Fig. 7. 100k protein binds the C-terminus of eIF4G and evicts Mnk1 protein from eIF4F complexes in vitro. (A) Soluble recombinant proteins were purified from bacteria corresponding to full-length GST–100k, GST–Mnk1 and fragments of eIF4G for the N-terminus (N4G), middle (M4G) and C-terminus (C4G). It was not possible to isolate sufficient amounts of full-length eIF4G due to degradation. GST was removed from eIF4G by thrombin digestion.

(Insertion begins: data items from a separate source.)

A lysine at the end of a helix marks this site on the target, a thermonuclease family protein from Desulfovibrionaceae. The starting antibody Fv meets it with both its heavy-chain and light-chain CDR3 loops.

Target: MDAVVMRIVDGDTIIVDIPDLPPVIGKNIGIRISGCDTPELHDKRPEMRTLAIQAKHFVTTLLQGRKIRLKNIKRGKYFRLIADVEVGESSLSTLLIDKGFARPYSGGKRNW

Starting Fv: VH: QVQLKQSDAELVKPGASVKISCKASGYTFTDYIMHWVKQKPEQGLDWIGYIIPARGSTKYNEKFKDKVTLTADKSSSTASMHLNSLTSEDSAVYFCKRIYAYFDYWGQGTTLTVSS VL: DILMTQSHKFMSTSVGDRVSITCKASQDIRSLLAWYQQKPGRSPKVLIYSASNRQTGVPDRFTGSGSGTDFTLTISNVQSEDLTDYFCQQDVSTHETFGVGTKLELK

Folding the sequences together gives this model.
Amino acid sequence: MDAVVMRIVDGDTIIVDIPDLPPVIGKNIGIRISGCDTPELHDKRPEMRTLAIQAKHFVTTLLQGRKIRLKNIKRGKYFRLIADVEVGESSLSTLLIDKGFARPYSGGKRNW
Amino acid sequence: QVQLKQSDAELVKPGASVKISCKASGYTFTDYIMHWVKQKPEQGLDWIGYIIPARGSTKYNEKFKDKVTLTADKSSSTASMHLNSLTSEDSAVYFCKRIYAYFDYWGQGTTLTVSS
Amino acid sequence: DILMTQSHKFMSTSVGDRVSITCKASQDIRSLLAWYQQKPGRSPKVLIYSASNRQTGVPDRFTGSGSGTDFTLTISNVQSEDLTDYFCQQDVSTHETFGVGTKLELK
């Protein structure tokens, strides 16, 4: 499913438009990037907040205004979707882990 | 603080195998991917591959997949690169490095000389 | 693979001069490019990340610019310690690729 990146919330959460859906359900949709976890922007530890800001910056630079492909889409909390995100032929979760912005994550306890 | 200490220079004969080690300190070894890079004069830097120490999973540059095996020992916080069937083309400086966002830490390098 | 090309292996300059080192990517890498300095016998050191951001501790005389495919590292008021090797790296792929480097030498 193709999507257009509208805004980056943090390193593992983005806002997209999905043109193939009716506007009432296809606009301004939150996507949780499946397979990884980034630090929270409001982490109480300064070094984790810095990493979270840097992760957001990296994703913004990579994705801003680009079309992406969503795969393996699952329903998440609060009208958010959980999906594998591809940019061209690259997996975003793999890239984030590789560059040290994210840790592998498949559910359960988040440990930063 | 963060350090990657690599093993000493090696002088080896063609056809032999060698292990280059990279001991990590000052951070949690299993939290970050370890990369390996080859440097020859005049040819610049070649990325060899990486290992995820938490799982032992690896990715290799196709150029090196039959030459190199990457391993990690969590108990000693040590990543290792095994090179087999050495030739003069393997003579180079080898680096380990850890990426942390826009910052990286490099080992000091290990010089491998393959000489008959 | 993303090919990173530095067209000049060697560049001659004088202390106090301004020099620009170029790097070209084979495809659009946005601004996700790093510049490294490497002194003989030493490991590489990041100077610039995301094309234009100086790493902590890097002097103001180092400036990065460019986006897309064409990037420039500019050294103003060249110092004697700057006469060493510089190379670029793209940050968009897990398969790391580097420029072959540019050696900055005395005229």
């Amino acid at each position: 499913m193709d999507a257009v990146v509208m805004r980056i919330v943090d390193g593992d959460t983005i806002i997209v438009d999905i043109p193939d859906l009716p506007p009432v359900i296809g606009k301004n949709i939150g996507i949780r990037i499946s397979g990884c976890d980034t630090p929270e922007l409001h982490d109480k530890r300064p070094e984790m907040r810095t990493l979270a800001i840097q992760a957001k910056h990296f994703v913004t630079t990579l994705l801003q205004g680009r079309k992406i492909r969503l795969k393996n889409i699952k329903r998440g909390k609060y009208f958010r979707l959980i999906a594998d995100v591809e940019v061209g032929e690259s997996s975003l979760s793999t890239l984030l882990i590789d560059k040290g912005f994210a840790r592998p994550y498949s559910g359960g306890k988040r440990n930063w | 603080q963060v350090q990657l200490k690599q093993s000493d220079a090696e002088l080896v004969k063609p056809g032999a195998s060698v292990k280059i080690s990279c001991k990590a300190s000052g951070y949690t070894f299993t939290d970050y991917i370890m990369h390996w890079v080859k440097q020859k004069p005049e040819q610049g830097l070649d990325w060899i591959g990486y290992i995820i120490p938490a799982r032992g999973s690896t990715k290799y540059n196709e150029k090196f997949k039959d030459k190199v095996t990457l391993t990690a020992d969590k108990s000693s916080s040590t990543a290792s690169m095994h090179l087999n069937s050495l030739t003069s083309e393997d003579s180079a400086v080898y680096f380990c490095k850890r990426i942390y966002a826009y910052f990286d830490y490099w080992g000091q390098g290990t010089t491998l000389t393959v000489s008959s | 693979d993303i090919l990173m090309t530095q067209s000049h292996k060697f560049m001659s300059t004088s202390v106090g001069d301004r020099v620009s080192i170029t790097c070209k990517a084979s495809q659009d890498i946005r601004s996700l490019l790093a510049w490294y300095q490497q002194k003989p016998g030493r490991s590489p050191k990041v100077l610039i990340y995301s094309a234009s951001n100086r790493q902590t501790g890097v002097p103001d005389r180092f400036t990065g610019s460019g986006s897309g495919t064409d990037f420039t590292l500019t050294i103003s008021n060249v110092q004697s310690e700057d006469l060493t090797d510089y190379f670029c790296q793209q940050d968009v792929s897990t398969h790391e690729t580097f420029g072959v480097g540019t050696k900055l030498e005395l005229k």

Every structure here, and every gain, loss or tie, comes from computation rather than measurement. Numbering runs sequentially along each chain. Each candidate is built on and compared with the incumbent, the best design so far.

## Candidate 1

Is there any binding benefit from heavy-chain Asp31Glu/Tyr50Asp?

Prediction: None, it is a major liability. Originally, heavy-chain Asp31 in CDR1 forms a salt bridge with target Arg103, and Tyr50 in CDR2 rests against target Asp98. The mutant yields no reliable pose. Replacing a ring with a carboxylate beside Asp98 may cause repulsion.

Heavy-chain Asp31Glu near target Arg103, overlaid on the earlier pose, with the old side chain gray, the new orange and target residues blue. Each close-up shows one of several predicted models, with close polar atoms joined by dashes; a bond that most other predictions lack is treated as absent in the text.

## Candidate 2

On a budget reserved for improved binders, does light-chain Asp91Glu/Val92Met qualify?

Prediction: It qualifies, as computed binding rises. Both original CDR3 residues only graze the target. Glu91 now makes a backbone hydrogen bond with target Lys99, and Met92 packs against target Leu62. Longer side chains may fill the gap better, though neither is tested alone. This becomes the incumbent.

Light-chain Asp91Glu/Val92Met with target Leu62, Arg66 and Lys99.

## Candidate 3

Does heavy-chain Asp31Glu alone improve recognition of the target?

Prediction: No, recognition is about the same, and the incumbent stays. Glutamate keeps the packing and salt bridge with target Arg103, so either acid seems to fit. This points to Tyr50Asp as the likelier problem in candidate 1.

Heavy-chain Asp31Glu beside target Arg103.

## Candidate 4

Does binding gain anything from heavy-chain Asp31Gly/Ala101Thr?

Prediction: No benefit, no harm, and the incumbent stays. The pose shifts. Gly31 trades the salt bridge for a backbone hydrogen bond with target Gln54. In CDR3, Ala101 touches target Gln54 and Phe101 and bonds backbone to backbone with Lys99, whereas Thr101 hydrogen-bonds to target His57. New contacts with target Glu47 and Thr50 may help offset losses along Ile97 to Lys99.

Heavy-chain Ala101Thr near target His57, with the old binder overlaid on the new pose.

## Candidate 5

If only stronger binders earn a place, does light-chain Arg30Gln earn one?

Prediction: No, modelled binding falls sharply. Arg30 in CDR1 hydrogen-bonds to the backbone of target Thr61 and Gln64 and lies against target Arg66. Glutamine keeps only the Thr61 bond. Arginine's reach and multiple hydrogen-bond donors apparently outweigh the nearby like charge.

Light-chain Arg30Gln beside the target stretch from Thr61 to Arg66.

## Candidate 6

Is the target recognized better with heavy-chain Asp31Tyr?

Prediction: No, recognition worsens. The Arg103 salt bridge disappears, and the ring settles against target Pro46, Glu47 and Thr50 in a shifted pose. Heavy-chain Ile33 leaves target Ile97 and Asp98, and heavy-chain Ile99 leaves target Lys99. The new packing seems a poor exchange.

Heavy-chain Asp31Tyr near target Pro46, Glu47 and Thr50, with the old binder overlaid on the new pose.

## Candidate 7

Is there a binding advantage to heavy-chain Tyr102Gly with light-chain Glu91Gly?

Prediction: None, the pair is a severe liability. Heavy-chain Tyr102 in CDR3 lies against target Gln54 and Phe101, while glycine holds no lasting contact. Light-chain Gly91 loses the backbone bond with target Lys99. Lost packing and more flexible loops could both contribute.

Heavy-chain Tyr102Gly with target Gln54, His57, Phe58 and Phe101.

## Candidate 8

Equal amounts of purified eIF4G proteins (2 µg) and GST–100k or GST–Mnk1 proteins (0.3 µg) were incubated in vitro, GST fusion proteins were recovered by glutathione–Sepharose chromatography and bound proteins identified by SDS–10%PAGE and immunoblot analysis with specific antibodies to the eIF4G fragments, or to GST (for Mnk1 or 100k). (B) 293 cells were transfected with plasmids expressing GST or GST–Mnk1, extracts were prepared and equal amounts of eIF4F isolated by immuno precipitation of eIF4G (eIF4G IP). Equal amounts (2 µg) of purified recombinant GST–100k or GST fusion proteins were incubated in vitro with eIF4F complexes, and associated proteins detected by immunoblot analysis as shown. Equal amounts of whole cell lysates (‘lysate’) were resolved in lanes 4 and 5 to establish protein levels.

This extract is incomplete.